Bei den Adlern trägt Carter die "10" - eine Nummer, die im Fußball Spielmacher für sich beanspruchen. Die Fans verehren diese begnadeten Techniker wegen ihrer Kabinettstückchen. Für harte Arbeit auf dem Platz sind sich viele von ihnen zu schade. Bei Carter sieht die Sache anders aus. Er ist ein Rollenspieler, der nicht unbedingt glänzen will, sondern den Erfolg der Mannschaft über alles stellt. Der Center mit Stärken am Bullypunkt (Erfolgsquote Saison 2004/05: 54,72 Prozent) geht da hin, wo es weh tut. Wie der berühmte Duracell-Hase spult er sein Pensum herunter. Carter läuft und läuft und läuft. Er ist "unkaputtbar".
"Mein Job ist es, den anderen Jungs zu helfen. Ich halte unseren Stars den Rücken frei und gebe den jungen Cracks Tipps, wie sie ihr Spiel verbessern können", sagt Carter, der Verteidiger Sven Butenschön zum Verwechseln ähnlich sieht. Ein "Kindergarten-Cop", der nicht nur die Talente führt, sondern auch einmal auf den Tisch haut und seinen Teamkameraden Disziplin eintrichtert, will der 32-Jährige aber nicht sein. "Ich habe zwar mitbekommen, dass die Adler in der vergangene Saison vor allen Dingen in der Vorrunde Probleme damit hatten, kühlen Kopf zu bewahren. Doch das ist Vergangenheit. Rich bekommt das schon hin."

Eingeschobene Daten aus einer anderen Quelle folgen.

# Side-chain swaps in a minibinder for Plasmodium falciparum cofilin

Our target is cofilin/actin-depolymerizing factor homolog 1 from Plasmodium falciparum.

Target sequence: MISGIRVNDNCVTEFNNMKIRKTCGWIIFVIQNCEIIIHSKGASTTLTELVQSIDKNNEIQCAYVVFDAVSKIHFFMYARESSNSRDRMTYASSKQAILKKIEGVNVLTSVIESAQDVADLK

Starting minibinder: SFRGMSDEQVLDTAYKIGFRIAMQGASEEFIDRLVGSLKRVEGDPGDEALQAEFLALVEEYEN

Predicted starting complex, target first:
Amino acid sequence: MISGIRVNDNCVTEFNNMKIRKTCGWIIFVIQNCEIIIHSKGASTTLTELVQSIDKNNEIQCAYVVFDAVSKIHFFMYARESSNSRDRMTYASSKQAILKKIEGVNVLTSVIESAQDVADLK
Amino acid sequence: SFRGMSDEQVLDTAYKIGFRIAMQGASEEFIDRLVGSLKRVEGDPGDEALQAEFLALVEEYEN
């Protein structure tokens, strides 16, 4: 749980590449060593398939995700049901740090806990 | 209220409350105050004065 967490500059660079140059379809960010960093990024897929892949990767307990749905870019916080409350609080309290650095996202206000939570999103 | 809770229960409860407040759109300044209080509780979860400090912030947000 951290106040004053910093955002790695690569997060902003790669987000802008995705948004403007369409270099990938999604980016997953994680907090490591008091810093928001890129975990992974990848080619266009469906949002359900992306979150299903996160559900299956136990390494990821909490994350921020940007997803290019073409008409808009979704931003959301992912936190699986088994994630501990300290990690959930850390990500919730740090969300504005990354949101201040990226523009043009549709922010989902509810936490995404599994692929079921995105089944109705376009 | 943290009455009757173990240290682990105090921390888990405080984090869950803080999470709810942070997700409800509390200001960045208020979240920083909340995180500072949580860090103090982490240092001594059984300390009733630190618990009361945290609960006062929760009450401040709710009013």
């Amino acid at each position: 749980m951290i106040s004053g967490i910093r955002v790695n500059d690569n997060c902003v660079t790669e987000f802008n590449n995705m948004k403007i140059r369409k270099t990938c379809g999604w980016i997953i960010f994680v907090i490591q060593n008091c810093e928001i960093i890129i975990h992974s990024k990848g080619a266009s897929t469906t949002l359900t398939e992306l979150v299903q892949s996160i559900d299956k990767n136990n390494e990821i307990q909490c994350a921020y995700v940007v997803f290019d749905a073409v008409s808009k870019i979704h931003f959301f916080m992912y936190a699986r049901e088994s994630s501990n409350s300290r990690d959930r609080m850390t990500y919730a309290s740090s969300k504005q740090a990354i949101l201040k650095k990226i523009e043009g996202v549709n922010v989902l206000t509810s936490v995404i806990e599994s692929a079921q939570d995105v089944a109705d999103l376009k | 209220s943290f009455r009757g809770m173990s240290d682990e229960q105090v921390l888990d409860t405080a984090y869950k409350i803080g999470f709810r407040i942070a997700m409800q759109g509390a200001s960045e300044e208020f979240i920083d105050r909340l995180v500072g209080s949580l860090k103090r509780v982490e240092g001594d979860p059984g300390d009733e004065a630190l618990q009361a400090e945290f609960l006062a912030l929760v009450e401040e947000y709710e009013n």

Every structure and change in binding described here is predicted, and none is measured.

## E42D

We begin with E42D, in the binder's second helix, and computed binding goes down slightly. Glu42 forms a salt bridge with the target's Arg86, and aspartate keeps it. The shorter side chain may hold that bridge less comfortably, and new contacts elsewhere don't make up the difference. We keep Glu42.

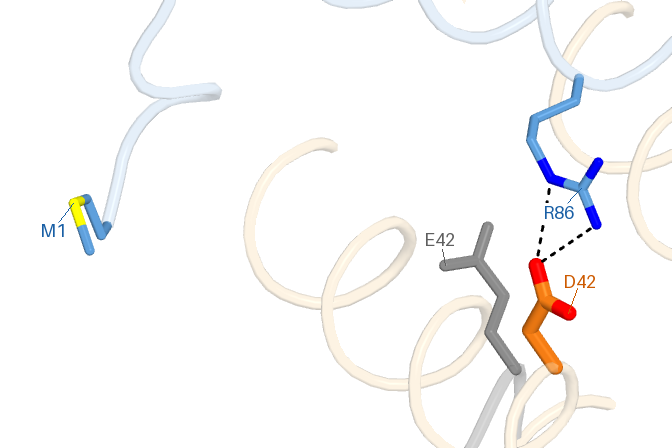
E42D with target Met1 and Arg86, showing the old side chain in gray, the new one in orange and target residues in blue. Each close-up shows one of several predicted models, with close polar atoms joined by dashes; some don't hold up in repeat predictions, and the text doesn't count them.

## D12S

Daher musste die Arbeitsbiene über das Vertragsangebot des DEL-Rekordmeisters auch nicht erst eine Nacht schlafen. "Ich bin froh, ein Teil dieses Klubs zu sein. Es ist einfach unglaublich, wie viele großartige Spieler sich das blau-weiß-rote Trikot überziehen. Ich bin noch nie für ein Team aufgelaufen, das so talentiert ist", verteilt der Routinier Vorschusslorbeeren. Dass mit Andy Roach (St. Louis Blues) und Top-Defender Stéphane Robidas, der bei den Dallas Stars einen mit 1,1 Millionen Dollar dotierten Zwei-Jahres-Vertrag unterschrieben hat, in die nordamerikanische Profiliga NHL abgesprungen sind, hat Carter zwar mit einem Zähneknirschen registriert. "Aber egal - jetzt müssen wir alle eine Schippe drauflegen." Eines scheint sicher: Carter wird diesen Worten Taten folgen lassen.